他不可置信地望著槍口,呼吸艱難,卻聽黎曜淡漠出聲:“這個槍型,只能裝6發子彈,你剛才沒數吧?連這都不知道,真是廢物。”
說完冷聲吩咐:“帶走!”
謝弘光這才緩過神來,氣得不住掙扎,歇斯底里地罵道:“你抓了我,就等著我手下弄死那女人吧!”
黎曜輕蔑笑笑,懶得再理他。
“保鏢”嫌他聒噪,一個手刀砍在他的后脖頸上,聒噪男人頓時沒了聲音。
喬以眠被兩個特警護送出來,才看到自己所在的位置正是田中藥業的廠房宿舍。
綿綿細雨不知何時已經停了,空氣中還殘留著雨后的清新與潮濕。
薄薄的云層縫隙,有明亮日光傾斜而下,幾道光束打在廠房屋頂,像是給這片死寂之地增添了幾分虛假的生機。
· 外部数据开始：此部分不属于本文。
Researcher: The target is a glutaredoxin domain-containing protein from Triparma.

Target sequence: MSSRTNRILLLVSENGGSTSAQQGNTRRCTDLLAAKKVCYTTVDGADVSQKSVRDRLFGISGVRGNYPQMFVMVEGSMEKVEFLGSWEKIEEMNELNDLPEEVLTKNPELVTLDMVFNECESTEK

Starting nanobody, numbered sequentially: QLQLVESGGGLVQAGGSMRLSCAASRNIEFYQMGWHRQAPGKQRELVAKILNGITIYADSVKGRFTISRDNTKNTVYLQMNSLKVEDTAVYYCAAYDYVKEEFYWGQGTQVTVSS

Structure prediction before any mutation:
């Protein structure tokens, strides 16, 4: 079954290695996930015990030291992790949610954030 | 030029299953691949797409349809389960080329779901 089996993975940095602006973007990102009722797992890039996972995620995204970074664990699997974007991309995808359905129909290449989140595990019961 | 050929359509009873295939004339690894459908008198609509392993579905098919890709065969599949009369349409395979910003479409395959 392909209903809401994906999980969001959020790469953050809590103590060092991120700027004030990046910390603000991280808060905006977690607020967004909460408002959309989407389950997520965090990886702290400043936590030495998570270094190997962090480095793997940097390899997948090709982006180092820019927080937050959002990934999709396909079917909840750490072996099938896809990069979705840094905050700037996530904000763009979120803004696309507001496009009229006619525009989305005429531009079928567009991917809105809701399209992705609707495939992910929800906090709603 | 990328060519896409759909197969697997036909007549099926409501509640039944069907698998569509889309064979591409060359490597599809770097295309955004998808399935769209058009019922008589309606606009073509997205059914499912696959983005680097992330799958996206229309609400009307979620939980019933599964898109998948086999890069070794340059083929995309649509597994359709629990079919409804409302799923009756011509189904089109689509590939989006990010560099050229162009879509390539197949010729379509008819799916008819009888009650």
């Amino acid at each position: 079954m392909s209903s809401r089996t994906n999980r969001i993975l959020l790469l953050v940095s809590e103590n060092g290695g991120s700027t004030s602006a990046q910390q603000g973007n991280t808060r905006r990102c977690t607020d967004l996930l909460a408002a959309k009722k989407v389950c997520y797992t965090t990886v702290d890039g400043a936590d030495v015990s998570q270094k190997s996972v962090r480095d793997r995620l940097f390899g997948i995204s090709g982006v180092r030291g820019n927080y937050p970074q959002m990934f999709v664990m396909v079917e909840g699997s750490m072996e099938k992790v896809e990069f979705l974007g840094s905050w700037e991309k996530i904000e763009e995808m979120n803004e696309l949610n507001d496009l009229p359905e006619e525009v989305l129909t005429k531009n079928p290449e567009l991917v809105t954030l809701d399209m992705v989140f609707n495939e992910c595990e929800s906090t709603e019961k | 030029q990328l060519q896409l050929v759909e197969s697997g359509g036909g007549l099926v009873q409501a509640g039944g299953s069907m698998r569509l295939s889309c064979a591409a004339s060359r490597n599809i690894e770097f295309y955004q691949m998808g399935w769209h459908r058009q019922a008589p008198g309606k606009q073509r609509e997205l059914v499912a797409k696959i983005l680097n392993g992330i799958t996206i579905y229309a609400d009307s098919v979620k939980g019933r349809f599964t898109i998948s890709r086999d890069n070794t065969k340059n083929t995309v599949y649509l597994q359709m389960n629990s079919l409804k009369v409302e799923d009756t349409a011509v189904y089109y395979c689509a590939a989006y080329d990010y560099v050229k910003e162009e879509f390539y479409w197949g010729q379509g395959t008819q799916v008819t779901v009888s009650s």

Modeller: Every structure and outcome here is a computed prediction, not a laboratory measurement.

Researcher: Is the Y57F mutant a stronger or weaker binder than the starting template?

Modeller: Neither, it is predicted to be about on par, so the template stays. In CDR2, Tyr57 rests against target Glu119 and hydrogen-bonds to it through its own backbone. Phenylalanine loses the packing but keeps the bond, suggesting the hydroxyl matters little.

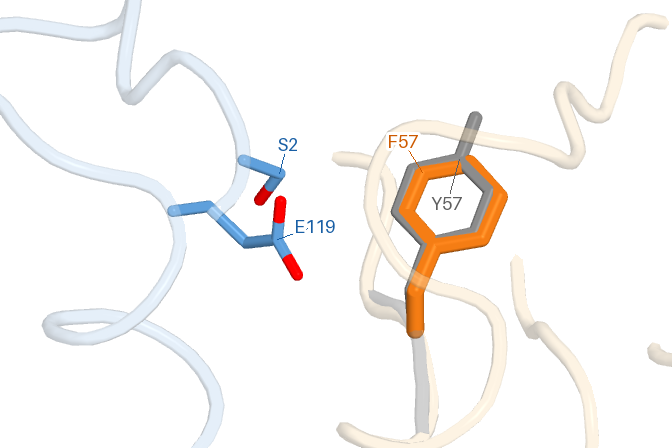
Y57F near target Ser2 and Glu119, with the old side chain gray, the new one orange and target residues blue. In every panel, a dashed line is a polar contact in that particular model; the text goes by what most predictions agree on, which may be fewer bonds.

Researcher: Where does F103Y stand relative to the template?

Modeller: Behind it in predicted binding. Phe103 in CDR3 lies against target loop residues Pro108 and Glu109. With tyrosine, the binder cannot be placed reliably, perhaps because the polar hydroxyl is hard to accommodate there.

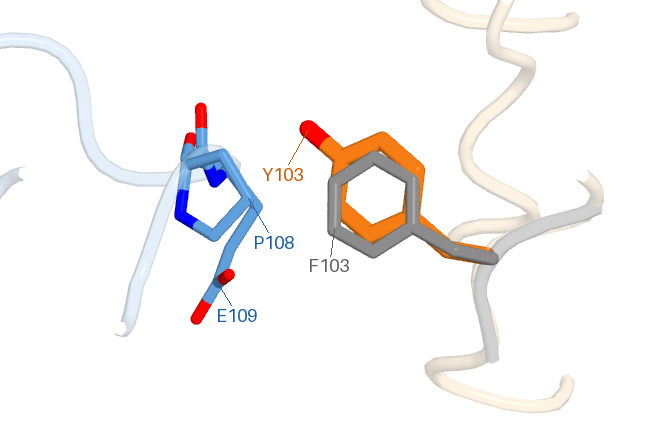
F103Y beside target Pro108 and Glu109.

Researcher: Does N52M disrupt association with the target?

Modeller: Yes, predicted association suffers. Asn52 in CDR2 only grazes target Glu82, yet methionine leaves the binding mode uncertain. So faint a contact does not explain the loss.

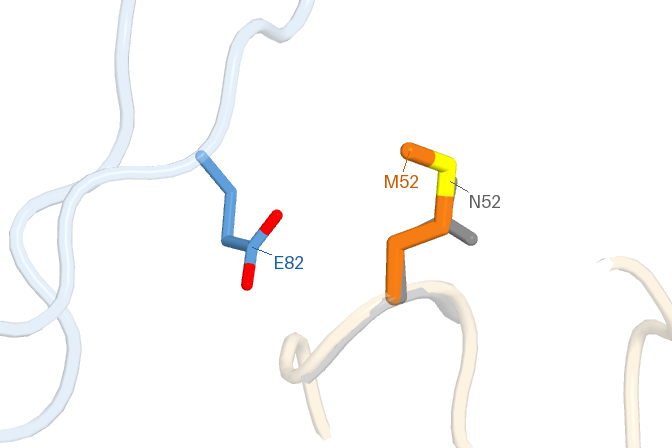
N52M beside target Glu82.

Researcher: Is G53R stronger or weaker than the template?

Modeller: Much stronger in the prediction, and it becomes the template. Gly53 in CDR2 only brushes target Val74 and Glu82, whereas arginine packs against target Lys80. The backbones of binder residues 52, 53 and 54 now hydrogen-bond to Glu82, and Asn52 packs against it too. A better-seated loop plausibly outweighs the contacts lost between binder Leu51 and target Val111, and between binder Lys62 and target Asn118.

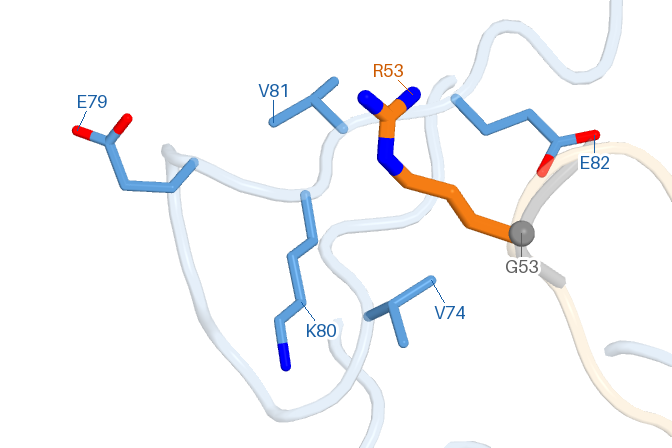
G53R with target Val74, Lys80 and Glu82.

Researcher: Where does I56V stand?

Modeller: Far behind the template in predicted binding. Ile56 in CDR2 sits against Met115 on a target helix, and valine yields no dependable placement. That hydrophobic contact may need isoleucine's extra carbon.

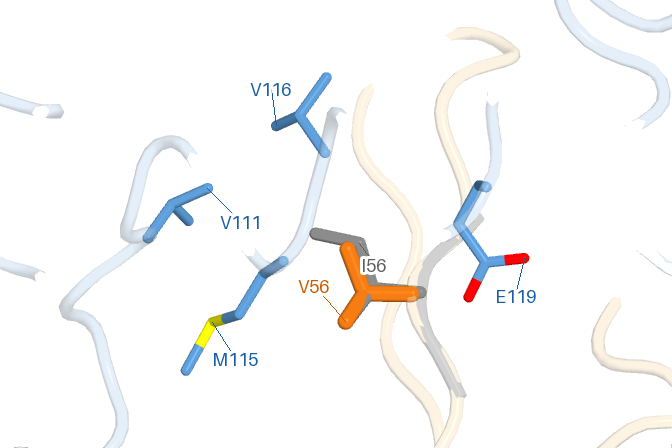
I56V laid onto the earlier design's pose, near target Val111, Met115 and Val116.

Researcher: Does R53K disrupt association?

逆風時不時轉頭看看小姑娘,見她跟在身后,又重新在前面帶路,像一位盡職盡責的英勇騎士。
直到看見不遠處的那道熟悉身影,它才飛快地跑了過去。
黎曜彎腰拍了拍它的腦袋,“做得好。”
得到表揚,大狗狗搖了搖尾巴,圓溜溜的眼睛黑黑亮亮。
抬眸間,恰好對上小姑娘柔軟又倔強的目光。
胸口驀地一痛,黎曜大步流星地走了過去,直接將人拉進懷中。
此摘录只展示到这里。